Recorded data
++++++++++++++++++++

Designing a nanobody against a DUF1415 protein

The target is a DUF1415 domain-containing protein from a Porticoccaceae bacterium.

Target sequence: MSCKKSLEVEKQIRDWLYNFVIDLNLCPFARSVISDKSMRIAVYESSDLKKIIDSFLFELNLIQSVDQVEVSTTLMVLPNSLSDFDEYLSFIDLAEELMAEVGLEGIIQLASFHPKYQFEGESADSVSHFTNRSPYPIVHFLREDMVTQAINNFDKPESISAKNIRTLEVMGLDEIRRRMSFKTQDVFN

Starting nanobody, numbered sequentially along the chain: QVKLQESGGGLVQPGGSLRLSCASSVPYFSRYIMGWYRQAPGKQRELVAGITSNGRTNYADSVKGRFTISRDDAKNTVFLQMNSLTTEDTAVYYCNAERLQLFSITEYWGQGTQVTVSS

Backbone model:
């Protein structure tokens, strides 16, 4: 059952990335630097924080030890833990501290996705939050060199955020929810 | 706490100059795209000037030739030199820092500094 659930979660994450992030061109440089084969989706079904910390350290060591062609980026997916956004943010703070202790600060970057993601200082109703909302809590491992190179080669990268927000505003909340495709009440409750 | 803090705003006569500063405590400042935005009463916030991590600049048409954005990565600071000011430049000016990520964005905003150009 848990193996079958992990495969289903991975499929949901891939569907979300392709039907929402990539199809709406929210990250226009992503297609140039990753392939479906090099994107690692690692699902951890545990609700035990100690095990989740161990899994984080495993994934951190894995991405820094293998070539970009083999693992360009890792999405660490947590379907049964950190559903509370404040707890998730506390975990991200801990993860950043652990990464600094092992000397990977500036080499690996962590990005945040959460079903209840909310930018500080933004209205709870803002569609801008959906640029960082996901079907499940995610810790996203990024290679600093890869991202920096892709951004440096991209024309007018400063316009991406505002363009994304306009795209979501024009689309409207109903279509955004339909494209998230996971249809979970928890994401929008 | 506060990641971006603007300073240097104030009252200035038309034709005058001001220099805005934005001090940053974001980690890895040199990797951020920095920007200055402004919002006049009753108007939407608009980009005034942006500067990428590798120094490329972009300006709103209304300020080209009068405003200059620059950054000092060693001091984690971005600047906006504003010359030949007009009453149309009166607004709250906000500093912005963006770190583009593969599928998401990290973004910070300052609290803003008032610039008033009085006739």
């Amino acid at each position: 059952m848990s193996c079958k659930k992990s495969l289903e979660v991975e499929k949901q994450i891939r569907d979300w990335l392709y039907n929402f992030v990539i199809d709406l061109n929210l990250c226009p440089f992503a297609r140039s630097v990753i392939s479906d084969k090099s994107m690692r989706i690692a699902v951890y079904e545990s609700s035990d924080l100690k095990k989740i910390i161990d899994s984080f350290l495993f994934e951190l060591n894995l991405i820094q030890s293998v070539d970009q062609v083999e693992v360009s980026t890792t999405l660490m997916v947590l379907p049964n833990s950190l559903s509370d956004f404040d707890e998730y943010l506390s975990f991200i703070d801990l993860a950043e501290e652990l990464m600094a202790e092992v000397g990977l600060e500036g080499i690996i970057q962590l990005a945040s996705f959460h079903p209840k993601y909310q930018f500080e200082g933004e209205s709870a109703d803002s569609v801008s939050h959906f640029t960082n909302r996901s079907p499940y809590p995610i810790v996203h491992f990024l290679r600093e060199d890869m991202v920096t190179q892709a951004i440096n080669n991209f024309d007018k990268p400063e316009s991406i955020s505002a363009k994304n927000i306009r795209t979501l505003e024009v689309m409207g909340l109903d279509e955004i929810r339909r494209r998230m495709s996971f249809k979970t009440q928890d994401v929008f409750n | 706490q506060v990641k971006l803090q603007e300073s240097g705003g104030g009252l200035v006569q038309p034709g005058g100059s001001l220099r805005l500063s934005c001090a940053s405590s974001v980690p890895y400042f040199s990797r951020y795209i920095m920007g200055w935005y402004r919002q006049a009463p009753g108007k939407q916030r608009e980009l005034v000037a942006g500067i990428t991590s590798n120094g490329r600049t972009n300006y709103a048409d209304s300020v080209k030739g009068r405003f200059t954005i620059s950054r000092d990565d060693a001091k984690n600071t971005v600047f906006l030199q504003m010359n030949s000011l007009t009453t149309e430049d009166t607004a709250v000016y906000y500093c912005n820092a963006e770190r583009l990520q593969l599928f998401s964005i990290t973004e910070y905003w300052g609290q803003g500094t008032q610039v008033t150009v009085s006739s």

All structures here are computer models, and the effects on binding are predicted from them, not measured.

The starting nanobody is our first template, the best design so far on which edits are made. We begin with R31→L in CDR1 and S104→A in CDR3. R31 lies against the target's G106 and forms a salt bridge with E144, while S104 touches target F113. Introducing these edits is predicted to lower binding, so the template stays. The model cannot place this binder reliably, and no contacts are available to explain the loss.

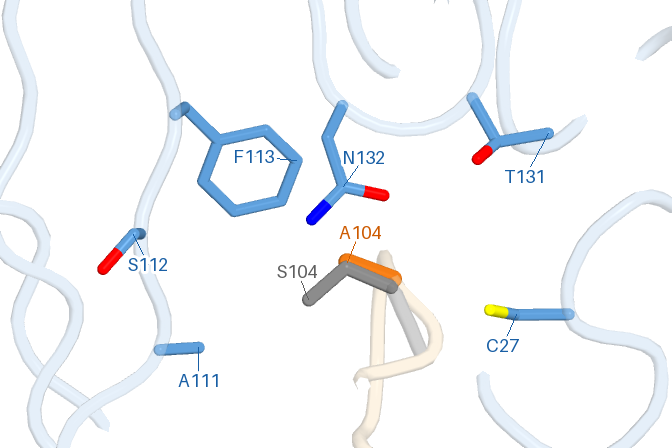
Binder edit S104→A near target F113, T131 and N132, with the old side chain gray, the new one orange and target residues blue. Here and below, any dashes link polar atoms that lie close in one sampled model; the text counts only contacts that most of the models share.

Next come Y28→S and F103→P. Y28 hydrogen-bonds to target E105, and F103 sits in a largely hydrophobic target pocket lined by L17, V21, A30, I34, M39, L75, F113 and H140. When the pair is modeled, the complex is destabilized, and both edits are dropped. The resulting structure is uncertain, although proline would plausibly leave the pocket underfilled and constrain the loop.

++++++++++++++++++++

Your objective |
All of the records above should be returned exactly, though the pictures should not.

Problem solution |
Designing a nanobody against a DUF1415 protein

The target is a DUF1415 domain-containing protein from a Porticoccaceae bacterium.

Target sequence: MSCKKSLEVEKQIRDWLYNFVIDLNLCPFARSVISDKSMRIAVYESSDLKKIIDSFLFELNLIQSVDQVEVSTTLMVLPNSLSDFDEYLSFIDLAEELMAEVGLEGIIQLASFHPKYQFEGESADSVSHFTNRSPYPIVHFLREDMVTQAINNFDKPESISAKNIRTLEVMGLDEIRRRMSFKTQDVFN

Starting nanobody, numbered sequentially along the chain: QVKLQESGGGLVQPGGSLRLSCASSVPYFSRYIMGWYRQAPGKQRELVAGITSNGRTNYADSVKGRFTISRDDAKNTVFLQMNSLTTEDTAVYYCNAERLQLFSITEYWGQGTQVTVSS

Backbone model:
């Protein structure tokens, strides 16, 4: 059952990335630097924080030890833990501290996705939050060199955020929810 | 706490100059795209000037030739030199820092500094 659930979660994450992030061109440089084969989706079904910390350290060591062609980026997916956004943010703070202790600060970057993601200082109703909302809590491992190179080669990268927000505003909340495709009440409750 | 803090705003006569500063405590400042935005009463916030991590600049048409954005990565600071000011430049000016990520964005905003150009 848990193996079958992990495969289903991975499929949901891939569907979300392709039907929402990539199809709406929210990250226009992503297609140039990753392939479906090099994107690692690692699902951890545990609700035990100690095990989740161990899994984080495993994934951190894995991405820094293998070539970009083999693992360009890792999405660490947590379907049964950190559903509370404040707890998730506390975990991200801990993860950043652990990464600094092992000397990977500036080499690996962590990005945040959460079903209840909310930018500080933004209205709870803002569609801008959906640029960082996901079907499940995610810790996203990024290679600093890869991202920096892709951004440096991209024309007018400063316009991406505002363009994304306009795209979501024009689309409207109903279509955004339909494209998230996971249809979970928890994401929008 | 506060990641971006603007300073240097104030009252200035038309034709005058001001220099805005934005001090940053974001980690890895040199990797951020920095920007200055402004919002006049009753108007939407608009980009005034942006500067990428590798120094490329972009300006709103209304300020080209009068405003200059620059950054000092060693001091984690971005600047906006504003010359030949007009009453149309009166607004709250906000500093912005963006770190583009593969599928998401990290973004910070300052609290803003008032610039008033009085006739």
């Amino acid at each position: 059952m848990s193996c079958k659930k992990s495969l289903e979660v991975e499929k949901q994450i891939r569907d979300w990335l392709y039907n929402f992030v990539i199809d709406l061109n929210l990250c226009p440089f992503a297609r140039s630097v990753i392939s479906d084969k090099s994107m690692r989706i690692a699902v951890y079904e545990s609700s035990d924080l100690k095990k989740i910390i161990d899994s984080f350290l495993f994934e951190l060591n894995l991405i820094q030890s293998v070539d970009q062609v083999e693992v360009s980026t890792t999405l660490m997916v947590l379907p049964n833990s950190l559903s509370d956004f404040d707890e998730y943010l506390s975990f991200i703070d801990l993860a950043e501290e652990l990464m600094a202790e092992v000397g990977l600060e500036g080499i690996i970057q962590l990005a945040s996705f959460h079903p209840k993601y909310q930018f500080e200082g933004e209205s709870a109703d803002s569609v801008s939050h959906f640029t960082n909302r996901s079907p499940y809590p995610i810790v996203h491992f990024l290679r600093e060199d890869m991202v920096t190179q892709a951004i440096n080669n991209f024309d007018k990268p400063e316009s991406i955020s505002a363009k994304n927000i306009r795209t979501l505003e024009v689309m409207g909340l109903d279509e955004i929810r339909r494209r998230m495709s996971f249809k979970t009440q928890d994401v929008f409750n | 706490q506060v990641k971006l803090q603007e300073s240097g705003g104030g009252l200035v006569q038309p034709g005058g100059s001001l220099r805005l500063s934005c001090a940053s405590s974001v980690p890895y400042f040199s990797r951020y795209i920095m920007g200055w935005y402004r919002q006049a009463p009753g108007k939407q916030r608009e980009l005034v000037a942006g500067i990428t991590s590798n120094g490329r600049t972009n300006y709103a048409d209304s300020v080209k030739g009068r405003f200059t954005i620059s950054r000092d990565d060693a001091k984690n600071t971005v600047f906006l030199q504003m010359n030949s000011l007009t009453t149309e430049d009166t607004a709250v000016y906000y500093c912005n820092a963006e770190r583009l990520q593969l599928f998401s964005i990290t973004e910070y905003w300052g609290q803003g500094t008032q610039v008033t150009v009085s006739s």

All structures here are computer models, and the effects on binding are predicted from them, not measured.

The starting nanobody is our first template, the best design so far on which edits are made. We begin with R31→L in CDR1 and S104→A in CDR3. R31 lies against the target's G106 and forms a salt bridge with E144, while S104 touches target F113. Introducing these edits is predicted to lower binding, so the template stays. The model cannot place this binder reliably, and no contacts are available to explain the loss.

Binder edit S104→A near target F113, T131 and N132, with the old side chain gray, the new one orange and target residues blue. Here and below, any dashes link polar atoms that lie close in one sampled model; the text counts only contacts that most of the models share.

Next come Y28→S and F103→P. Y28 hydrogen-bonds to target E105, and F103 sits in a largely hydrophobic target pocket lined by L17, V21, A30, I34, M39, L75, F113 and H140. When the pair is modeled, the complex is destabilized, and both edits are dropped. The resulting structure is uncertain, although proline would plausibly leave the pocket underfilled and constrain the loop.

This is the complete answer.